I have been working out on and off for about 5 years now and have been really serious for the past 6 months (with proper diet, training schedule, etc.). In the last 3 months I noticed that I have most of my power in the positive motion of the rep. but seem to be hurting more in the negative part (especially in the biceps and chest), so I started concentrating on a controlled positive rep. and then a super slow and controlled negative rep. I found that this method just chewed the hell outta my muscles in the best way possible. Since I started doing this I have increased my bench by 50 pounds(in sets, not max) and my dumbbell curls went from 20 lbs to 45 lbs.
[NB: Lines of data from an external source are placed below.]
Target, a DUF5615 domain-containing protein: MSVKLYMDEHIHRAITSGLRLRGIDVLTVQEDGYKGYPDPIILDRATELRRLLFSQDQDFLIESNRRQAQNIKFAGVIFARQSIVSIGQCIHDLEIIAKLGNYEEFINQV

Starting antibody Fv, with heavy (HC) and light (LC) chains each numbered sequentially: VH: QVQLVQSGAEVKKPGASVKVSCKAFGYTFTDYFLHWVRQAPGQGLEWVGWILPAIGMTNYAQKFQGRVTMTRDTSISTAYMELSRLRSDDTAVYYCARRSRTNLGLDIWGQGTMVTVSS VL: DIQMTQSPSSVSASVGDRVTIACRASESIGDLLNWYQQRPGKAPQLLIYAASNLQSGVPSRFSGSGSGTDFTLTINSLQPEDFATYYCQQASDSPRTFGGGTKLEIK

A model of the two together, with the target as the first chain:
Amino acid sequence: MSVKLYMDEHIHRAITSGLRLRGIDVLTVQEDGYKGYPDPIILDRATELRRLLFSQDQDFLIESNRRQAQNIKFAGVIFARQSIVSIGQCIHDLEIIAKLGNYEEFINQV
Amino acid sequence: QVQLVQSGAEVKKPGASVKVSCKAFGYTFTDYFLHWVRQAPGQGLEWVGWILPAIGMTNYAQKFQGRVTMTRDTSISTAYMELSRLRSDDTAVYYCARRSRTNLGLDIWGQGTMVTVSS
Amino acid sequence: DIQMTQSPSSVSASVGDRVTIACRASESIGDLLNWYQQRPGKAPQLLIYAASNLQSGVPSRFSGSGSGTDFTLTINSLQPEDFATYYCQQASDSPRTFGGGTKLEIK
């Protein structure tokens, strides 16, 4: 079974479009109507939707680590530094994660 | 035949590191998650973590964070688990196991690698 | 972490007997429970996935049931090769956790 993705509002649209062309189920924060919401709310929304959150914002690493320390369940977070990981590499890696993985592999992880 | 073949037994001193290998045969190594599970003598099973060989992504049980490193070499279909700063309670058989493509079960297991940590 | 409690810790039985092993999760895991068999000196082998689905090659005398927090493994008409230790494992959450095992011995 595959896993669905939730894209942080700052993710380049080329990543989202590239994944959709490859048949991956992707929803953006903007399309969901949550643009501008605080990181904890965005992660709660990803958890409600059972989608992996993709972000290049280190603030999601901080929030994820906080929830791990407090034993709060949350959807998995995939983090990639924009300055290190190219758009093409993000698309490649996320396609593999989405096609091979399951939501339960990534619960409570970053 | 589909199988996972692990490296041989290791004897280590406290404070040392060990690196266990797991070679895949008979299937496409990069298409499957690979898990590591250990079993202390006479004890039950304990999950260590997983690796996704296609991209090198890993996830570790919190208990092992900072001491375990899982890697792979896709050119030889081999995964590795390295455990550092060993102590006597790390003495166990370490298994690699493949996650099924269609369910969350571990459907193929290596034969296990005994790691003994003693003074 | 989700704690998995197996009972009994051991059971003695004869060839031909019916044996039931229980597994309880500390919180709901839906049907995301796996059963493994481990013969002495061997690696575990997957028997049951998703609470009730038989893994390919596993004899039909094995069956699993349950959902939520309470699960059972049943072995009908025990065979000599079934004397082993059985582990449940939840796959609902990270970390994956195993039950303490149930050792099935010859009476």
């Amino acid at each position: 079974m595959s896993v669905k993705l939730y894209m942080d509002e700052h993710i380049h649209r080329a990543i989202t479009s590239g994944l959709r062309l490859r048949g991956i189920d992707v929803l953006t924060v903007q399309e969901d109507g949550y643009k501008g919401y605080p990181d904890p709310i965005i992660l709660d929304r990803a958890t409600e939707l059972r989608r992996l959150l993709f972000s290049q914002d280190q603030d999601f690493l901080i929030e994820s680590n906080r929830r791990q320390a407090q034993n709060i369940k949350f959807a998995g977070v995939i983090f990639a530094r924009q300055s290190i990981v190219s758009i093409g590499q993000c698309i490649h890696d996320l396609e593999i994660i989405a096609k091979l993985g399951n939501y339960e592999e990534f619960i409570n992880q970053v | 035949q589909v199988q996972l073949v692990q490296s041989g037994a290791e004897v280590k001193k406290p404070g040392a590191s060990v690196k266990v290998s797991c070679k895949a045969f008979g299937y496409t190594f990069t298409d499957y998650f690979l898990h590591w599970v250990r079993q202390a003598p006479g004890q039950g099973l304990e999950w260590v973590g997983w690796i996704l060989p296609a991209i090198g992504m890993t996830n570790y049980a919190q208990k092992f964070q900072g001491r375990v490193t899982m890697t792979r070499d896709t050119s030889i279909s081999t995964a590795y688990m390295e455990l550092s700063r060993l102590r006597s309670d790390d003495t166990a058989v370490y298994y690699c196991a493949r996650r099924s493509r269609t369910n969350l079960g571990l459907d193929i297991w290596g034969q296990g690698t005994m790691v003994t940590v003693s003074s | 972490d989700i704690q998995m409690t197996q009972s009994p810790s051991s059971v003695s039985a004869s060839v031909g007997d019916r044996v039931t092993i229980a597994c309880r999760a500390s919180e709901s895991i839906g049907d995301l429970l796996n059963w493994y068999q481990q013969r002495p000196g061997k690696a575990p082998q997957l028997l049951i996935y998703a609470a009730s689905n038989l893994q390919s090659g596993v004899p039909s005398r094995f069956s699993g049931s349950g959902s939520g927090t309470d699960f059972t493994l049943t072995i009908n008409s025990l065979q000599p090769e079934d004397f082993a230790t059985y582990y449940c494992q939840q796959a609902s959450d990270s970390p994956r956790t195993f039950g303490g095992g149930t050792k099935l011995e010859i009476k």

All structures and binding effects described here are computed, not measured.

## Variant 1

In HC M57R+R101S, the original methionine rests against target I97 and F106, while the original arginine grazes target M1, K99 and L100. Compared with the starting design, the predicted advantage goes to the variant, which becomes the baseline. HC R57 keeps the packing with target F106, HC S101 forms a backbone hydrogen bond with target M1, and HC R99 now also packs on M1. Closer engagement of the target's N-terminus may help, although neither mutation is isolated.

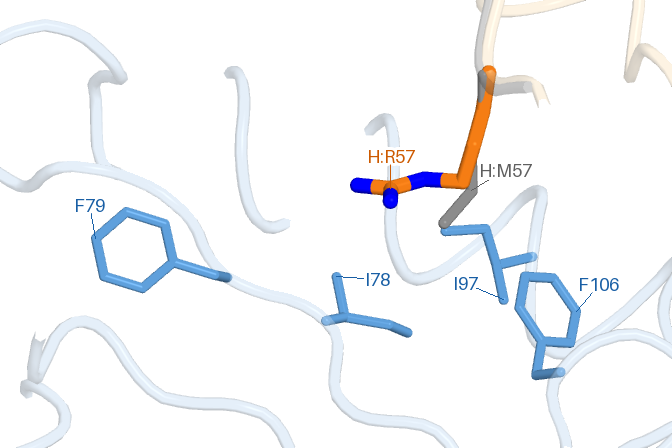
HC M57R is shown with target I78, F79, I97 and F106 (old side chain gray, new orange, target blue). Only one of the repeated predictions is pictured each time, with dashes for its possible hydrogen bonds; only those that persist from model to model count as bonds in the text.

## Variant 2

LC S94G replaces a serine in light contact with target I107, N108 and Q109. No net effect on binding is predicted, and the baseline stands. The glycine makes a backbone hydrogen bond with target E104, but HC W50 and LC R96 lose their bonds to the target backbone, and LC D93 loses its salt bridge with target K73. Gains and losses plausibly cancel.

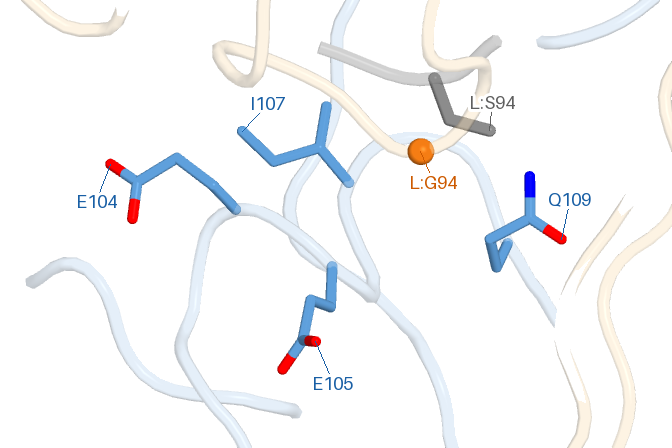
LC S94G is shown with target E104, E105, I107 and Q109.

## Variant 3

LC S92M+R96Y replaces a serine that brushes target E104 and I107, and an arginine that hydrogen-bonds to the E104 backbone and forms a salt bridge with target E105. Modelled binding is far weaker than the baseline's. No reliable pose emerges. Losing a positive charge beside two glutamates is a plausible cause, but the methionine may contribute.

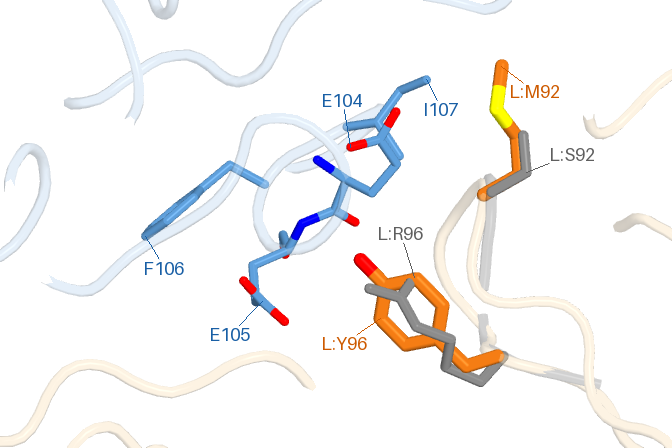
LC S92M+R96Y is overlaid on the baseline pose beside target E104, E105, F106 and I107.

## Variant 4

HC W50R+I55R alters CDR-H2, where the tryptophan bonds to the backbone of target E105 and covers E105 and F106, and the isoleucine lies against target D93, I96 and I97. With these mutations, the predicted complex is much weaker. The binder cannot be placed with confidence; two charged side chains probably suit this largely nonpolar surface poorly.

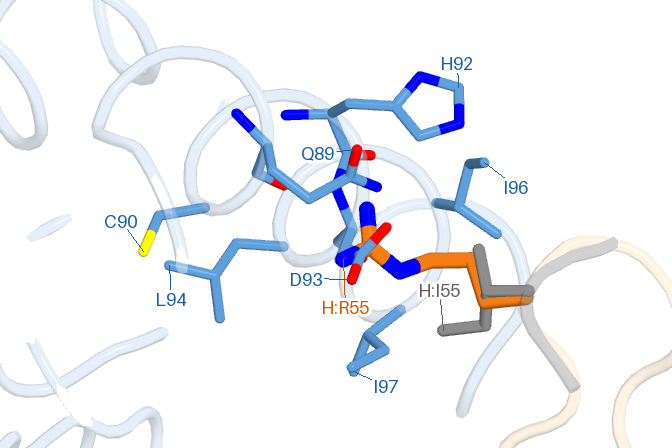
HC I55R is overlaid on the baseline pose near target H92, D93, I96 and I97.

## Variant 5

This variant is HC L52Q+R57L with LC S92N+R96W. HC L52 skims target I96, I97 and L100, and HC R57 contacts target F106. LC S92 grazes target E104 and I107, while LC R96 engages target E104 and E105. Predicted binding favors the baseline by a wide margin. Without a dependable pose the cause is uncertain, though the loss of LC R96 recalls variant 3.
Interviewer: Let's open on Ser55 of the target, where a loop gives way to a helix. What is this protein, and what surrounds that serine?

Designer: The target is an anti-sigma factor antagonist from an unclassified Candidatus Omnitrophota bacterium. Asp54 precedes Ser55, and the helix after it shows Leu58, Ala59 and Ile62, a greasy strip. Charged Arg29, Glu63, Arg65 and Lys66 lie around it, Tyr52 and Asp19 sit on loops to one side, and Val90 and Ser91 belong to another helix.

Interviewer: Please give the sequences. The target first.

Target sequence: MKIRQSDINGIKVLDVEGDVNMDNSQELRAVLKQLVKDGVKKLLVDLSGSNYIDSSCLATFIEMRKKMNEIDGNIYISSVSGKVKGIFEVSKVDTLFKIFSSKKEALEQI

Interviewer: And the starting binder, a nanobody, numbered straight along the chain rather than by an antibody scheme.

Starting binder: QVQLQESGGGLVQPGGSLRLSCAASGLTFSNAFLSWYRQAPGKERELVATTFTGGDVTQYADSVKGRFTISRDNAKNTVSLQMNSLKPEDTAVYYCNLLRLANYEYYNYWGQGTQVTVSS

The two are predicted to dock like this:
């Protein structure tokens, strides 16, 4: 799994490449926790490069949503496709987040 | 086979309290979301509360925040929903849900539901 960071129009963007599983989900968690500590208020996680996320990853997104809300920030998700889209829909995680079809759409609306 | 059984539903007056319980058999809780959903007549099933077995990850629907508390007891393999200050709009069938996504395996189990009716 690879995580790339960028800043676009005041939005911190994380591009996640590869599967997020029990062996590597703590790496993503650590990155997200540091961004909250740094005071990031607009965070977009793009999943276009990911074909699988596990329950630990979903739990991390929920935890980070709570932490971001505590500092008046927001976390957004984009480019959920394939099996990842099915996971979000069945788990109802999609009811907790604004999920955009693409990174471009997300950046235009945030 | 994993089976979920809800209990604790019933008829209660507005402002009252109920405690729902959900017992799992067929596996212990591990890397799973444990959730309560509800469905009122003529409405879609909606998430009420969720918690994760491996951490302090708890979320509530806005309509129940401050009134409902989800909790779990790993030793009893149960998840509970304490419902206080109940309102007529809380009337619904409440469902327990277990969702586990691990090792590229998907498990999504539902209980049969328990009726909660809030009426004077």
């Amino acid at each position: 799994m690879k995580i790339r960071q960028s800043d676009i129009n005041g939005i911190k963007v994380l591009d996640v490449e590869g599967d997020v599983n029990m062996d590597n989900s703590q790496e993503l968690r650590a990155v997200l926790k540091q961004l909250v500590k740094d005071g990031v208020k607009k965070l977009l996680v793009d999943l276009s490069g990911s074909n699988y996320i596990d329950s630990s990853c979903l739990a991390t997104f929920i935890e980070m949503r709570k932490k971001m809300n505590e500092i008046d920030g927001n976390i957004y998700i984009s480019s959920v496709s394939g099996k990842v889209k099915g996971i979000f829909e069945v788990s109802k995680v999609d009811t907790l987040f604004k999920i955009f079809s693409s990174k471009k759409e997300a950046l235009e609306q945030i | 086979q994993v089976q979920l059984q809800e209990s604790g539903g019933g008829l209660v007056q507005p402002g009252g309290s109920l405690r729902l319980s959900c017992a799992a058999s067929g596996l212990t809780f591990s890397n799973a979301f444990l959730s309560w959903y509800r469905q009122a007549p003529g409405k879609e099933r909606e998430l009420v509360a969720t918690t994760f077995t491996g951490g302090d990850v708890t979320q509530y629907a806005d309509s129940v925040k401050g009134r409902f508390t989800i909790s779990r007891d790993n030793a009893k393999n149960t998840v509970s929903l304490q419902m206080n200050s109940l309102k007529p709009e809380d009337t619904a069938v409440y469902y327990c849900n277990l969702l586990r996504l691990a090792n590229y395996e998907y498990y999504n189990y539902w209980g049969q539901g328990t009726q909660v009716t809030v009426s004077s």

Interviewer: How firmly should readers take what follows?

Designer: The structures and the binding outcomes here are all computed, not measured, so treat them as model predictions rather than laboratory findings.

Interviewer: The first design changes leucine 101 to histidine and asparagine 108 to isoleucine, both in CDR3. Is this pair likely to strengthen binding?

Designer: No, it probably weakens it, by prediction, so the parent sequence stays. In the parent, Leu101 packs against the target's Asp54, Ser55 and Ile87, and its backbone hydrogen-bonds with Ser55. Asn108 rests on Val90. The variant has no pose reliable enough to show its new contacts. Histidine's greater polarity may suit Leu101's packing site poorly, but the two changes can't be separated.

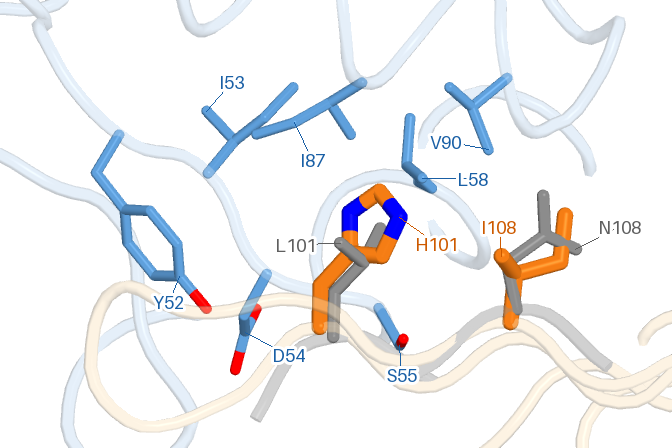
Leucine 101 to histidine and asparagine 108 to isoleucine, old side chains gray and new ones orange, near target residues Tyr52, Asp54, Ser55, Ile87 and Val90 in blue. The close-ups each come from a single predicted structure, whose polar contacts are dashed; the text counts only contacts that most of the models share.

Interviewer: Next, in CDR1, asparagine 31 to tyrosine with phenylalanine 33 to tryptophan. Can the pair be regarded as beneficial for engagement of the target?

I also gained almost 3 inches now on my arms and almost 6 inches on my chest. Am I just deluded or have I accidentally found my own personal “Holy Grail” for my genetics? Any advice would be appreciated.

i think most national and world class strength atheletes do little or no negative work at all. i don’t think louie simmons incorporates slow negatives. i used to do some negative work but not much now. supposedly works well for hyprtrphy, but maybe not necessarily for strength.

let’s see… poliquin once said that if you have weak eccentric strength then you need to work on doing more reps. Whether or not this has to do with focusing on concentric strength not sure. But you seem to have found what works for you. Stick with it! But remember to switch it up before you hit a wall. Wow, impressive gains.

I don’t mean to be offensive but with
regard to the measurement changes, let’s
say that an error has almost certainly been made rather than that you’re “deluded.”

Unless you allowed your weight to crash
far below your previously well-trained
weight, I think it’s impossible to gain
an actual six inches on the chest in three
months, or almost three inches on the
arms (e.g. from 14" to almost 17".)

However, with a change in measurement
technique, an error of three inches
is easily possible with the chest, and perhaps error on the arms could account for an inch or more.

Ordinarily, one would have to gain about
40 lb in muscle mass for the arms to grow
that much. And one would think that a six
inch actual change in chest measurement would
be worth more than a 50 lb improvement in
the bench press.

I’m sure you’ve had excellent results and congratulations are in order, and you’re quite right that having periods in which you emphasize the negative can definitely strongly stimulate gains during that period especially when it’s a relatively recent change from what had been done before.

I can see your point for sure Bill about measuring my chest. I have made gains all over so if you look at it I am also measuring my back with my chest, or am I doing it wrong? What is the proper way to measure your chest?

There’s more than one consideration regarding
what would be proper.

From the standpoint of anthropometrics, or the systemized method and study of measurements of man, the method is to measure at nipple height with breath being normal, neither any particular inhalation nor exhalation.

From the standpoint of tracking your own progress, the most important thing is CONSISTENCY. If you measure at different heights at different times; flared lats at some times but relaxed at others; full breath of air at some times but normal breath at others, etc. then you cannot gauge your progress.

Personally I prefer normal breath, just under armpits, lats relaxed, normal good posture.